Thulasi Seetha Sithin, Garanzini Enrico, Tenconi Chiara, Marenghi Cristina, Avuzzi Barbara, Catanzaro Mario, Stagni Silvia, Villa Sergio, Chiorda Barbara Noris, Badenchini Fabio, Bertocchi Elena, Sanduleanu Sebastian, Pignoli Emanuele, Procopio Giuseppe, Valdagni Riccardo, Rancati Tiziana, Nicolai Nicola, Messina Antonella
Prostate Cancer Program, Fondazione IRCCS Istituto Nazionale dei Tumori, 20133 Milan, Italy.
Department of Precision Medicine, GROW-School for Oncology and Developmental Biology, Maastricht University, 6211 LK Maastricht, The Netherlands.

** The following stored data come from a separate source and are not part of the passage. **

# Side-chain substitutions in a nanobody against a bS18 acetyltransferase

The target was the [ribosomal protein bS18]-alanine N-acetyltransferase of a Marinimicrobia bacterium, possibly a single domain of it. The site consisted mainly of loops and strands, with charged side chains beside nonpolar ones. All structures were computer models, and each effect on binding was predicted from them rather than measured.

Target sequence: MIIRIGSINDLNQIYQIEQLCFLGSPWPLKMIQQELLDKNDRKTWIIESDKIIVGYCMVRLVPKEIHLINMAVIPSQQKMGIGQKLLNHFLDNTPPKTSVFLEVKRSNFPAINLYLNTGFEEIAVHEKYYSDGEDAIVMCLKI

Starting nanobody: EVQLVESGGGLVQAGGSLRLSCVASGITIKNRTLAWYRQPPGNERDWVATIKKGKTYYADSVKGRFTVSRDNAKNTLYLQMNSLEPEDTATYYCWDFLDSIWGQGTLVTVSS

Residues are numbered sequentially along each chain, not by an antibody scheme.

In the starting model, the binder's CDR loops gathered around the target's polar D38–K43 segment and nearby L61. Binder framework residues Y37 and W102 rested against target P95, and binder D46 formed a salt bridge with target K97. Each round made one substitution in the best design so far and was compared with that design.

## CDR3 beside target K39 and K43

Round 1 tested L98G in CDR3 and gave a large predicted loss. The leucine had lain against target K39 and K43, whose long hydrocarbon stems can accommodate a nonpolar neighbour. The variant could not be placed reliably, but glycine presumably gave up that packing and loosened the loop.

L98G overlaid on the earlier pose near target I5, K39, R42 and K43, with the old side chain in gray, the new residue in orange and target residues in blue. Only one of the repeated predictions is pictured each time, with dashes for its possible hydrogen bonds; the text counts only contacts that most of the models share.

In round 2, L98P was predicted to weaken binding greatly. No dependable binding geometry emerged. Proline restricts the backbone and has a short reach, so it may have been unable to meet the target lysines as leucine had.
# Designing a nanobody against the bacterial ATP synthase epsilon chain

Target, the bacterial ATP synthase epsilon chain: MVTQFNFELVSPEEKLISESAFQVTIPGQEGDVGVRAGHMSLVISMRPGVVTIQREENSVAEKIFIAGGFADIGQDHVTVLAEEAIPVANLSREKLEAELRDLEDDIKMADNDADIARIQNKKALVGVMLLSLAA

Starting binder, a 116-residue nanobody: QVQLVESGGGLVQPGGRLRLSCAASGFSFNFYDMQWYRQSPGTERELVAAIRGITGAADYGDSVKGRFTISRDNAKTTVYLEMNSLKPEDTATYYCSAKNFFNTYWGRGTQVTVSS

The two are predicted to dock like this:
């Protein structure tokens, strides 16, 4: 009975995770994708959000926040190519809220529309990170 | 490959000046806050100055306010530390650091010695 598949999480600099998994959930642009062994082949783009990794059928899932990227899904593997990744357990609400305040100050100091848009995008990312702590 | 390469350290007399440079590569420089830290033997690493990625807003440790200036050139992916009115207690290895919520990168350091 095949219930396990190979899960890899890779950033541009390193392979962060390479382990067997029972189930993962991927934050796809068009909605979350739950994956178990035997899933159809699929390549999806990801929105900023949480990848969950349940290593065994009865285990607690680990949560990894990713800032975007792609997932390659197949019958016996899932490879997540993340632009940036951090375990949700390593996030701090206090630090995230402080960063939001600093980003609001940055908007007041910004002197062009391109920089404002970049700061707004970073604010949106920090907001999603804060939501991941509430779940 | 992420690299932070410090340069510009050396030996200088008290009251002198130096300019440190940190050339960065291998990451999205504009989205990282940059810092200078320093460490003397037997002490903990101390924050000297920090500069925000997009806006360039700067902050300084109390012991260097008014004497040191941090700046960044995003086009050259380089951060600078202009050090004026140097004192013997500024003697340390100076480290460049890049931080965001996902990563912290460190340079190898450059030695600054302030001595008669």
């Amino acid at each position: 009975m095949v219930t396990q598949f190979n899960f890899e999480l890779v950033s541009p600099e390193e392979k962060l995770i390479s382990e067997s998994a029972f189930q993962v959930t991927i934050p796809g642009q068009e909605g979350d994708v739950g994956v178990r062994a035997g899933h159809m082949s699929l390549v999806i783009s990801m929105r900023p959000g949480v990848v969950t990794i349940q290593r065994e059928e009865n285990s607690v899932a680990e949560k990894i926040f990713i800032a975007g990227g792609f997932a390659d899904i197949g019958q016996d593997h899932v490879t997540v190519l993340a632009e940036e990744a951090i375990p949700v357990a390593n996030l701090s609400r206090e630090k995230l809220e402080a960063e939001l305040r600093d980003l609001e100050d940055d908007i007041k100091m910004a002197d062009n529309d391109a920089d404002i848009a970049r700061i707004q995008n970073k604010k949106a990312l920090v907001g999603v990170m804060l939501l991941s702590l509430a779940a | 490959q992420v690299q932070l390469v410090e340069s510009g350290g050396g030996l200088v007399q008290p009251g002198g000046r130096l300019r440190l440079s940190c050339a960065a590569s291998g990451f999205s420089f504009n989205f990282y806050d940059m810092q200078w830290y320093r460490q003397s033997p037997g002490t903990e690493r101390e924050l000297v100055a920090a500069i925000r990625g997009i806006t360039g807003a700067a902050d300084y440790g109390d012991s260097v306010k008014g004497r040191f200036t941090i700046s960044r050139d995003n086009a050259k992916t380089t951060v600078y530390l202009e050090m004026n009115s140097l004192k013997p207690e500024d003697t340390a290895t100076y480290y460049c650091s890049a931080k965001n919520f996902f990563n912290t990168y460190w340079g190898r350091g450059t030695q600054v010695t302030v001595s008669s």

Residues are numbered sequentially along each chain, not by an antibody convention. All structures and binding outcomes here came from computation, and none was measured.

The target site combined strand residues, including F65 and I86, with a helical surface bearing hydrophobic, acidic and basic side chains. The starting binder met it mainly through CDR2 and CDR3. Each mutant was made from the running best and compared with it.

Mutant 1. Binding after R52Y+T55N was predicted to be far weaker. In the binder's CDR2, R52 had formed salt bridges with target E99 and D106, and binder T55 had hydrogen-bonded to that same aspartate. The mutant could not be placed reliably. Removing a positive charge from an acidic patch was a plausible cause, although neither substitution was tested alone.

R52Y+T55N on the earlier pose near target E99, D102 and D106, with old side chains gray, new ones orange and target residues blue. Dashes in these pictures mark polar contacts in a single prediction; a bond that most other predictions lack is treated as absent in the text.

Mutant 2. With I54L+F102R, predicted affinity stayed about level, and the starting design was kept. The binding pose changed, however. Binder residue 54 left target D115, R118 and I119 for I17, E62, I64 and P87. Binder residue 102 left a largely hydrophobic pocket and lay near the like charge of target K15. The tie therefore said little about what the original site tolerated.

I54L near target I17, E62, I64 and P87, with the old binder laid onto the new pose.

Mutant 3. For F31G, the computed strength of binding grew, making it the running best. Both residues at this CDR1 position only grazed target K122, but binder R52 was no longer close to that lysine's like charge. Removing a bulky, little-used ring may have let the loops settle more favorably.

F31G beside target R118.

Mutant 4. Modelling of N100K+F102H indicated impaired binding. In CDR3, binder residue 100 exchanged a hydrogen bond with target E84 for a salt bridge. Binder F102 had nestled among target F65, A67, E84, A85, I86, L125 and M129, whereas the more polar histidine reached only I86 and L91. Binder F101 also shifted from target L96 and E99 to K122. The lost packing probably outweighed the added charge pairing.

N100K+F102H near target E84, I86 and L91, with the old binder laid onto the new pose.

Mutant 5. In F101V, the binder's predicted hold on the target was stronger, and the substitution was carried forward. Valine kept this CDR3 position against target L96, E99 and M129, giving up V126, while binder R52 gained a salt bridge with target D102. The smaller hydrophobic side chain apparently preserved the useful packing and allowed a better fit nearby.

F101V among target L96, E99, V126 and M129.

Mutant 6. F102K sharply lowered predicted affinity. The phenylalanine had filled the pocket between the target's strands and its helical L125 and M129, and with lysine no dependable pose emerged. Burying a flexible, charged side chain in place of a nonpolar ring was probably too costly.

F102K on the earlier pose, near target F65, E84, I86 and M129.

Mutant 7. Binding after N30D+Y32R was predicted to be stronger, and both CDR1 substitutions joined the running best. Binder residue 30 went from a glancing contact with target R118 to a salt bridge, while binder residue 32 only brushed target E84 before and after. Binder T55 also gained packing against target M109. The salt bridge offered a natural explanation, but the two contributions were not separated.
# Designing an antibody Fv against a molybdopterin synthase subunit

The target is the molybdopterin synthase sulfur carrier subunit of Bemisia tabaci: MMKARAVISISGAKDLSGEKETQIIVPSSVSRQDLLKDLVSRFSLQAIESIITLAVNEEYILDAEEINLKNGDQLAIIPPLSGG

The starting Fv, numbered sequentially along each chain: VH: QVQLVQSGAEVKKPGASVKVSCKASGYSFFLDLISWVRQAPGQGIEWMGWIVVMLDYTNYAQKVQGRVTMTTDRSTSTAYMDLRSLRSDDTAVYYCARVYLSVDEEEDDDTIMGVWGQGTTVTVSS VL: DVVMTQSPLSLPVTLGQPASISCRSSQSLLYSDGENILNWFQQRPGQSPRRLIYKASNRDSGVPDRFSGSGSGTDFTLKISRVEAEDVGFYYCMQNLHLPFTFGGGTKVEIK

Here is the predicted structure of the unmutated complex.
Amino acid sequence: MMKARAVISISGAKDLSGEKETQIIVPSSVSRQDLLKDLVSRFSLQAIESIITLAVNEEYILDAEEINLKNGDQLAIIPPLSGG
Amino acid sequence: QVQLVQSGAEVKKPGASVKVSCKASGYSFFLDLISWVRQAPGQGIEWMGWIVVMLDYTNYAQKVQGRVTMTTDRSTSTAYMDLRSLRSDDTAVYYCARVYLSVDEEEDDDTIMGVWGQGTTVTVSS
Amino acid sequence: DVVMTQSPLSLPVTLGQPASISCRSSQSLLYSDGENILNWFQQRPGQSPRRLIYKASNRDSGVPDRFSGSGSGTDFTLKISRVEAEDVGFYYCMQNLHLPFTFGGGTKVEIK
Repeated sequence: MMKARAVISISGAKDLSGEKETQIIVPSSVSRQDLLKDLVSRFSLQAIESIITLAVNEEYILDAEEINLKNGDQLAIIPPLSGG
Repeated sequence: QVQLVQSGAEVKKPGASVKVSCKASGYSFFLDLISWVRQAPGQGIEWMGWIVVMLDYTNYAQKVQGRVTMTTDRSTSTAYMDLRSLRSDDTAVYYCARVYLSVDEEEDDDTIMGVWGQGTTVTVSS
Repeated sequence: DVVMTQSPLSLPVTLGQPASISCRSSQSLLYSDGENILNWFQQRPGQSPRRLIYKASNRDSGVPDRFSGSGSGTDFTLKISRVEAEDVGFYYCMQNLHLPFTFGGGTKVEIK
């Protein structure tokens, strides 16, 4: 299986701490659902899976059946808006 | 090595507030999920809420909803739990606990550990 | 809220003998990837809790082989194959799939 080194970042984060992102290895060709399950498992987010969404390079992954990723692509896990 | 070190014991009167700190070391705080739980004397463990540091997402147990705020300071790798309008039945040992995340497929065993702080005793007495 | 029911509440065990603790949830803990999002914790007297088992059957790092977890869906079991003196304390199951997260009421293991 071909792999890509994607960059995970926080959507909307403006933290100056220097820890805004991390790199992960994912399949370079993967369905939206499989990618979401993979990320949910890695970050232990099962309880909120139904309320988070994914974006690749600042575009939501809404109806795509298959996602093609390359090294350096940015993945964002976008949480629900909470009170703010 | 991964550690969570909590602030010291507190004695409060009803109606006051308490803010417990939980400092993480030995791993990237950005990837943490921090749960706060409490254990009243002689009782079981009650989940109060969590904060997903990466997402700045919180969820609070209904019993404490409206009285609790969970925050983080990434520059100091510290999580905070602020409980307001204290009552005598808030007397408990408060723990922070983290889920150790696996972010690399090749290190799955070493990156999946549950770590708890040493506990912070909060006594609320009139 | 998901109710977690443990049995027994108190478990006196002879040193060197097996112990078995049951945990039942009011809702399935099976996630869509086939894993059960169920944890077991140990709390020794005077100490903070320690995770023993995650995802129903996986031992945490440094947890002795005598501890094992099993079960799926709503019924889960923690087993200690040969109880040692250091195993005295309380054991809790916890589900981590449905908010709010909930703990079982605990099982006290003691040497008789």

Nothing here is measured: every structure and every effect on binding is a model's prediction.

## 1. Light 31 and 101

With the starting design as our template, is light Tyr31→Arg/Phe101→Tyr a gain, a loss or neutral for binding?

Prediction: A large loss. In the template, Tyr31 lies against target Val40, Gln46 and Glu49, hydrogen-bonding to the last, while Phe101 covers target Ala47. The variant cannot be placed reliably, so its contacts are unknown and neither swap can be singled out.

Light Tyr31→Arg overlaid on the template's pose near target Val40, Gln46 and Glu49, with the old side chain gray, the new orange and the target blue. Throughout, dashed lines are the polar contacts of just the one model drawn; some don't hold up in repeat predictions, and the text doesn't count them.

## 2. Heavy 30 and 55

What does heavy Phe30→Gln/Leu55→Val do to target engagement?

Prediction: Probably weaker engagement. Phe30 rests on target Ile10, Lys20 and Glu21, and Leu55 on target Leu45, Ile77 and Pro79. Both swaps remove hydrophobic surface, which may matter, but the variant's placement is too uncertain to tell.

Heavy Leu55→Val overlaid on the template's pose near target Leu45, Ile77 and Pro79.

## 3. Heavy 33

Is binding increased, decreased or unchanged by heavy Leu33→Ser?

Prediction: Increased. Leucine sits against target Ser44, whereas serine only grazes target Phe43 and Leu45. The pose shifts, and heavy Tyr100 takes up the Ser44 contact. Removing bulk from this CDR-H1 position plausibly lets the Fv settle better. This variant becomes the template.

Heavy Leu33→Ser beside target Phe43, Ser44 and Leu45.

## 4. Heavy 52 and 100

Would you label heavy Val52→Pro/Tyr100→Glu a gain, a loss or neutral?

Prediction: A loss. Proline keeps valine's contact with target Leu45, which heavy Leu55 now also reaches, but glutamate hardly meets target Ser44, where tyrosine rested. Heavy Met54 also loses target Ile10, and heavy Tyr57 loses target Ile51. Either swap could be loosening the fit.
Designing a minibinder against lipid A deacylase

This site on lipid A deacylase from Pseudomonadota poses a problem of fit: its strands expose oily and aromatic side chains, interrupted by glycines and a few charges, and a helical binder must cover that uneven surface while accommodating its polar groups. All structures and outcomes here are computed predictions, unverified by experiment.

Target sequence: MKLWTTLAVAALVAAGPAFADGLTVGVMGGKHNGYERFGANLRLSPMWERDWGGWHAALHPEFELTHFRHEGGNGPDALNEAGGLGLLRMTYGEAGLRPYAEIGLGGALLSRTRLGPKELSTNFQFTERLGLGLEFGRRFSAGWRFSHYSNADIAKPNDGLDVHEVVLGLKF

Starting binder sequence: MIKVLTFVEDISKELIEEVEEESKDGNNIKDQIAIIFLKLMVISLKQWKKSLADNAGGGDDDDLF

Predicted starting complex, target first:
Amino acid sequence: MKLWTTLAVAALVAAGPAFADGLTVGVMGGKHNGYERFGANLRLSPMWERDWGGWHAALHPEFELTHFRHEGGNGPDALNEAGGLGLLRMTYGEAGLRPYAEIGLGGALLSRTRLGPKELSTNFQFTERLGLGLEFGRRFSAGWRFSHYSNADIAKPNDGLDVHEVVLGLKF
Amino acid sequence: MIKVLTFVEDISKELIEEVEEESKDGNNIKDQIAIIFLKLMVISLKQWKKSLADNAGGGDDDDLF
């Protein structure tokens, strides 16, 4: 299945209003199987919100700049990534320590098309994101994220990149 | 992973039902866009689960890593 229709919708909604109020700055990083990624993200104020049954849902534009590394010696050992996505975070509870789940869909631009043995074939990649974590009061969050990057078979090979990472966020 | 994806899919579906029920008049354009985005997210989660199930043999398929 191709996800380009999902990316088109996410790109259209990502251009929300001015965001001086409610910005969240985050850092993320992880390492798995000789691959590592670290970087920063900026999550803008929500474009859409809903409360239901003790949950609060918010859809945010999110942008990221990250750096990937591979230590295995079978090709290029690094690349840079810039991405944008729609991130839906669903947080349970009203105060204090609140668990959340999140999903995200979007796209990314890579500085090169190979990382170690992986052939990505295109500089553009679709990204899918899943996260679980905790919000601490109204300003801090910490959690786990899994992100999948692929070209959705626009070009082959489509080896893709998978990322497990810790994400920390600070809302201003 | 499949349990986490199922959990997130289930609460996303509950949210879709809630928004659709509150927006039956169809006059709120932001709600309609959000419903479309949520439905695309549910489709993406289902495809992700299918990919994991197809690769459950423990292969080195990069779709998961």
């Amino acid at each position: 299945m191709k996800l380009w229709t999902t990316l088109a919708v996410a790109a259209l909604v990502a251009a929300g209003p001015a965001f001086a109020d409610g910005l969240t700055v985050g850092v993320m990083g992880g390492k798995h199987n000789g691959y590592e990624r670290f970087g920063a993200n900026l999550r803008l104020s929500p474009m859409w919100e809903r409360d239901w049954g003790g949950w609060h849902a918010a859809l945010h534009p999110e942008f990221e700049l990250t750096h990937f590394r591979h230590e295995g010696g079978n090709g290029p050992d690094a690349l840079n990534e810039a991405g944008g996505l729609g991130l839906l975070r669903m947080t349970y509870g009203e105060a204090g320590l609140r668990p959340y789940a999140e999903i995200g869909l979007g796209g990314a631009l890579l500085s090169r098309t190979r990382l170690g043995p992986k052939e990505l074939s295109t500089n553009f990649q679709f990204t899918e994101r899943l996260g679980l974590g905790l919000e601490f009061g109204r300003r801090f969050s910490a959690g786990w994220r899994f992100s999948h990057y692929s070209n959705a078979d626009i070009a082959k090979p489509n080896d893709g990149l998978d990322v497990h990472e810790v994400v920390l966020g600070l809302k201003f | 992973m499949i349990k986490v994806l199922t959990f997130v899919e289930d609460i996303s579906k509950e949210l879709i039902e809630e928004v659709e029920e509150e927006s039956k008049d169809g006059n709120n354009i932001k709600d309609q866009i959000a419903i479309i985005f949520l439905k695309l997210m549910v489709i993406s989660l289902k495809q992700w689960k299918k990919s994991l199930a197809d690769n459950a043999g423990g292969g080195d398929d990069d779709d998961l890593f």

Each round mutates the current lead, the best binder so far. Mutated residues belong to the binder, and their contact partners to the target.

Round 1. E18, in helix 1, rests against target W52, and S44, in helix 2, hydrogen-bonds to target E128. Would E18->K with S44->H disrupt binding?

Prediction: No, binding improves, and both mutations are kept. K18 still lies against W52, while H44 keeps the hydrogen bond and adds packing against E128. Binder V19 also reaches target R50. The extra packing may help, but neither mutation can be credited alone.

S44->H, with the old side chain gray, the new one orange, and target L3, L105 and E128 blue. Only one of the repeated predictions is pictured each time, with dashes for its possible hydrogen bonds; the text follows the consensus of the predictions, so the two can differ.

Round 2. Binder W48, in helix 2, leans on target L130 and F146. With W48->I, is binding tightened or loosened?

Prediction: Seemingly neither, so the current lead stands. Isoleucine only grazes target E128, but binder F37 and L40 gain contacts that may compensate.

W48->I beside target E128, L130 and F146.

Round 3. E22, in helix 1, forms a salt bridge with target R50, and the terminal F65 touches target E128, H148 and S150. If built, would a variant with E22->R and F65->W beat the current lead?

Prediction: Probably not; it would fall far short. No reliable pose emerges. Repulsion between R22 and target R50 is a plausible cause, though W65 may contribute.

J Pers Med. 2023 Jul 22;13(7):1172. doi: 10.3390/jpm13071172.
Stability analysis remains a fundamental step in developing a successful imaging biomarker to personalize oncological strategies. This study proposes an in silico contour generation method for simulating segmentation variations to identify stable radiomic features. Ground-truth annotation provided for the whole prostate gland on the multi-parametric MRI sequences (T2w, ADC, and SUB-DCE) were perturbed to mimic segmentation differences observed among human annotators. In total, we generated 15 synthetic contours for a given image-segmentation pair. One thousand two hundred twenty-four unfiltered/filtered radiomic features were extracted applying Pyradiomics, followed by stability assessment using ICC(1,1). Stable features identified in the internal population were then compared with an external population to discover and report robust features. Finally, we also investigated the impact of a wide range of filtering strategies on the stability of features. The percentage of unfiltered (filtered) features that remained robust subjected to segmentation variations were T2w-36% (81%), ADC-36% (94%), and SUB-43% (93%). Our findings suggest that segmentation variations can significantly impact radiomic feature stability but can be mitigated by including pre-filtering strategies as part of the feature extraction pipeline.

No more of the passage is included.